Cancer de la vessie et fuites urinaires : comprendre les liens et les solutions
Environ 12 000 nouveaux cas de cancer de la vessie sont recensés chaque année en France. La maladie touche en moyenne cinq hommes pour deux femmes. Si l’âge moyen du diagnostic est de 70 ans, certains cas apparaissent dès la quarantaine. Détecté à un stade précoce, ce cancer se soigne efficacement, mais nécessite une surveillance continue afin de limiter les risques de récidive.
Pour mieux comprendre cette maladie, il faut savoir que l’urine produite par les reins est stockée dans la vessie, un organe creux composé de plusieurs couches de tissus flexibles. Le cancer de la vessie se développe généralement dans la couche interne, appelée épithélium. Ce type de cancer peut affecter la capacité de la vessie à fonctionner correctement.
Les causes exactes du cancer de la vessie ne sont pas toujours connues, mais certains facteurs de risque sont bien identifiés, comme le tabagisme, l’exposition à des produits chimiques (notamment dans l’industrie des teintures), ou encore certains traitements médicamenteux. Par exemple, la cyclophosphamide, utilisée contre certains cancers, peut fragiliser la vessie à long terme.
Quels sont les symptômes les plus fréquents ?
Bien que l’incontinence urinaire ne soit pas forcément un signe d’alerte, certains symptômes doivent inciter à consulter :
- Présence de sang dans les urines (hématurie) ;
- Douleur ou sensation de brûlure pendant la miction ;
- Besoins fréquents et urgents d’uriner ;
- Douleur persistante dans le bas du dos ou au niveau pelvien.
Un avis médical est essentiel en cas de doute.
Les examens urinaires et les explorations de la vessie permettent de confirmer le diagnostic. Le choix du traitement dépend de nombreux facteurs, notamment de l’extension du cancer, des antécédents médicaux et de l’état général du patient. Parmi les options disponibles :
- Chirurgie (partielle ou totale de la vessie) ;
- Immunothérapie (instillation de BCG dans la vessie) ;
- Chimiothérapie en cas de métastases ;
- Radiothérapie ;
- Traitements innovants comme la thérapie génique.
Les fuites urinaires après traitement
Dans la majorité des cas, l’incontinence urinaire est une conséquence des traitements chirurgicaux, et non du cancer en lui-même. Une ablation partielle de la vessie réduit sa capacité, obligeant le patient à uriner plus fréquemment. Lorsqu’une cystectomie totale est réalisée, une solution alternative est mise en place, comme la création d’une néo-vessie à partir d’un segment intestinal, ou d’une stomie reliée à une poche externe.
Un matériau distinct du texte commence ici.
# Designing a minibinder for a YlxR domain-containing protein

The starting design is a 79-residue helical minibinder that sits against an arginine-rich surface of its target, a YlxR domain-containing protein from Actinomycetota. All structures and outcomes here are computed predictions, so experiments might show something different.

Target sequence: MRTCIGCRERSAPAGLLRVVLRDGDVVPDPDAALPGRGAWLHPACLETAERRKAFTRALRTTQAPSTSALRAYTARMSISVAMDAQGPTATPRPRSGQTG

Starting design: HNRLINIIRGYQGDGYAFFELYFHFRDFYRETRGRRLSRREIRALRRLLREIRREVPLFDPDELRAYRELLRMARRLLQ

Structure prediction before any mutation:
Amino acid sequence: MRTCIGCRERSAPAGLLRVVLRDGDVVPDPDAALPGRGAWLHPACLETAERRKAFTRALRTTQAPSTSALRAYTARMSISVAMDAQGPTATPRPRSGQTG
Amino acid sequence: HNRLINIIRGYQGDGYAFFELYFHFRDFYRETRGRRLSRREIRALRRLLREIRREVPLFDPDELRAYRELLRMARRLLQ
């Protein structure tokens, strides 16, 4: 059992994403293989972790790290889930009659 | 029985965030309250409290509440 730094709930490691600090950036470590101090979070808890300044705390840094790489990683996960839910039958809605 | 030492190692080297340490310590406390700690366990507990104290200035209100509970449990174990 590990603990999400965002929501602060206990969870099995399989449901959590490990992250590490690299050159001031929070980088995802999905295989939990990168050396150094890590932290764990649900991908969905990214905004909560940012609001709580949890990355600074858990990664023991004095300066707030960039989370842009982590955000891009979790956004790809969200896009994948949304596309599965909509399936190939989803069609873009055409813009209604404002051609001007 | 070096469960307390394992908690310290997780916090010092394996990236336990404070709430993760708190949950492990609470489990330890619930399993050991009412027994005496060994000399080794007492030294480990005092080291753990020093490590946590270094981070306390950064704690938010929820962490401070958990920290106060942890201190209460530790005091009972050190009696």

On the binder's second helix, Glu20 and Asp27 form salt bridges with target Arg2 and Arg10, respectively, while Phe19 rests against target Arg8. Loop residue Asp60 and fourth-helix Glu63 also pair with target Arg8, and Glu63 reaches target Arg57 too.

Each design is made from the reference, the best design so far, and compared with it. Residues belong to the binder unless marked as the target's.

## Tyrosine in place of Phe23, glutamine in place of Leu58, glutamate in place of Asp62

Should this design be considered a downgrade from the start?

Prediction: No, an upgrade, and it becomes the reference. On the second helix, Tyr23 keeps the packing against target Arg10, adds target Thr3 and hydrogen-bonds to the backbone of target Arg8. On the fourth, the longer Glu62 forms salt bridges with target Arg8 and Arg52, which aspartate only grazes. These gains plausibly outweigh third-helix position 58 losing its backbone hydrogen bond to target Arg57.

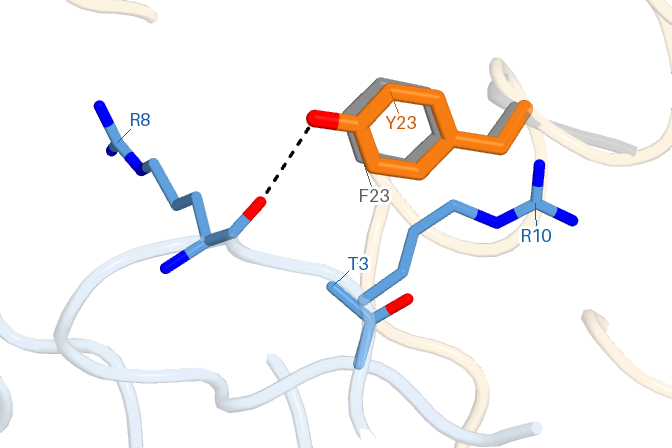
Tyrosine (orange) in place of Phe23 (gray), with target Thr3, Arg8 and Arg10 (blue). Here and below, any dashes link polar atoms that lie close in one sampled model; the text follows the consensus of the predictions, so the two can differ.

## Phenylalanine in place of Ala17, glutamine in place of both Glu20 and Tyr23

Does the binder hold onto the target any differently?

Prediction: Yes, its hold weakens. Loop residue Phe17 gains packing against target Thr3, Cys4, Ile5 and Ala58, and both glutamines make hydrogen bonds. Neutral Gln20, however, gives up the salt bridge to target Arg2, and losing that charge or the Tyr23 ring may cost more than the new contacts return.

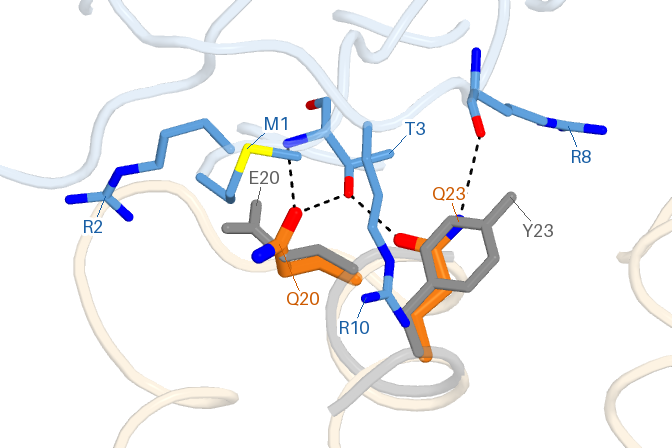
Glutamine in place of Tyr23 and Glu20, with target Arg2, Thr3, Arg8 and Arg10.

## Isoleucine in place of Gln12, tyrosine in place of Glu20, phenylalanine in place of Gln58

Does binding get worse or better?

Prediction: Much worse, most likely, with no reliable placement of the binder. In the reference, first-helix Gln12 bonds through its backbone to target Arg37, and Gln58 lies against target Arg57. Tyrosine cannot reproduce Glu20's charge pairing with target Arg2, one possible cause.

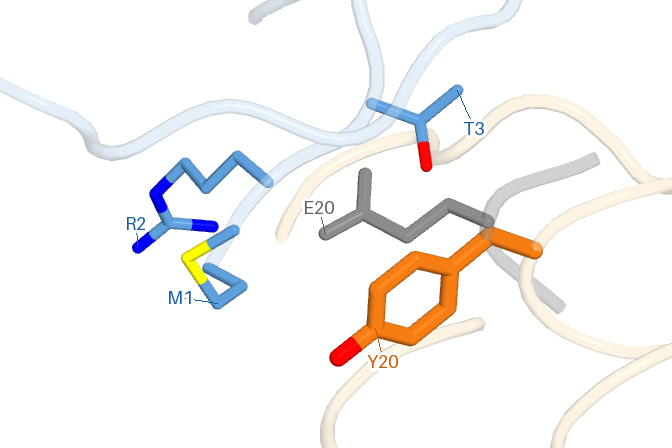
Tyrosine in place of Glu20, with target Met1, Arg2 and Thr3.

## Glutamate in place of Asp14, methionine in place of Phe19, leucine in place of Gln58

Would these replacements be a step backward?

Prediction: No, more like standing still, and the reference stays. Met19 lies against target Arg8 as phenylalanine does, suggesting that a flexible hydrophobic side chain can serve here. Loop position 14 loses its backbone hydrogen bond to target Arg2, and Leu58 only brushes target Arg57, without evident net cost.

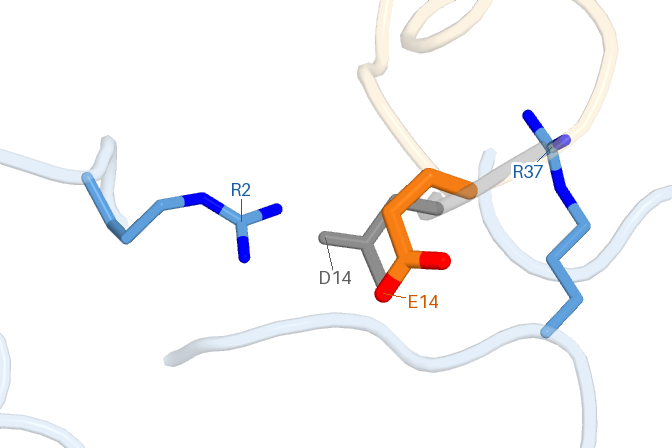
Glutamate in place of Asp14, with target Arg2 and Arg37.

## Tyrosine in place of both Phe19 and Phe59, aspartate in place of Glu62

Ces interventions peuvent entraîner une incontinence transitoire, surtout dans les semaines ou mois qui suivent l’opération. Dans certains cas, la faiblesse des muscles du sphincter urinaire peut prolonger les épisodes de fuites, notamment au-delà de six mois.
Les formes d’incontinence urinaire après cancer
Plusieurs types d’incontinence peuvent apparaître selon les cas :
- Incontinence liée à l’effort : fuites urinaires lors d’un rire, d’une toux ou d’un mouvement brusque ;
- Incontinence par impériosité : envie soudaine et irrépressible d’uriner, liée à une hyperactivité vésicale ;
- Incontinence par regorgement : la vessie ne se vide pas complètement, provoquant un écoulement goutte à goutte.
Ces troubles peuvent engendrer un réel mal-être. En plus de l’inconfort physique, la gêne sociale peut être importante. Heureusement, des solutions existent : protections adaptées, rééducation périnéale, prise en charge médicale personnalisée. Dans certains cas, la kinésithérapie ou la phytothérapie peut aider à améliorer la tonicité du plancher pelvien et ainsi réduire les fuites.
Face à une incontinence urinaire persistante, il est conseillé de consulter un urologue pour mettre en place un accompagnement adapté et retrouver plus de confort au quotidien.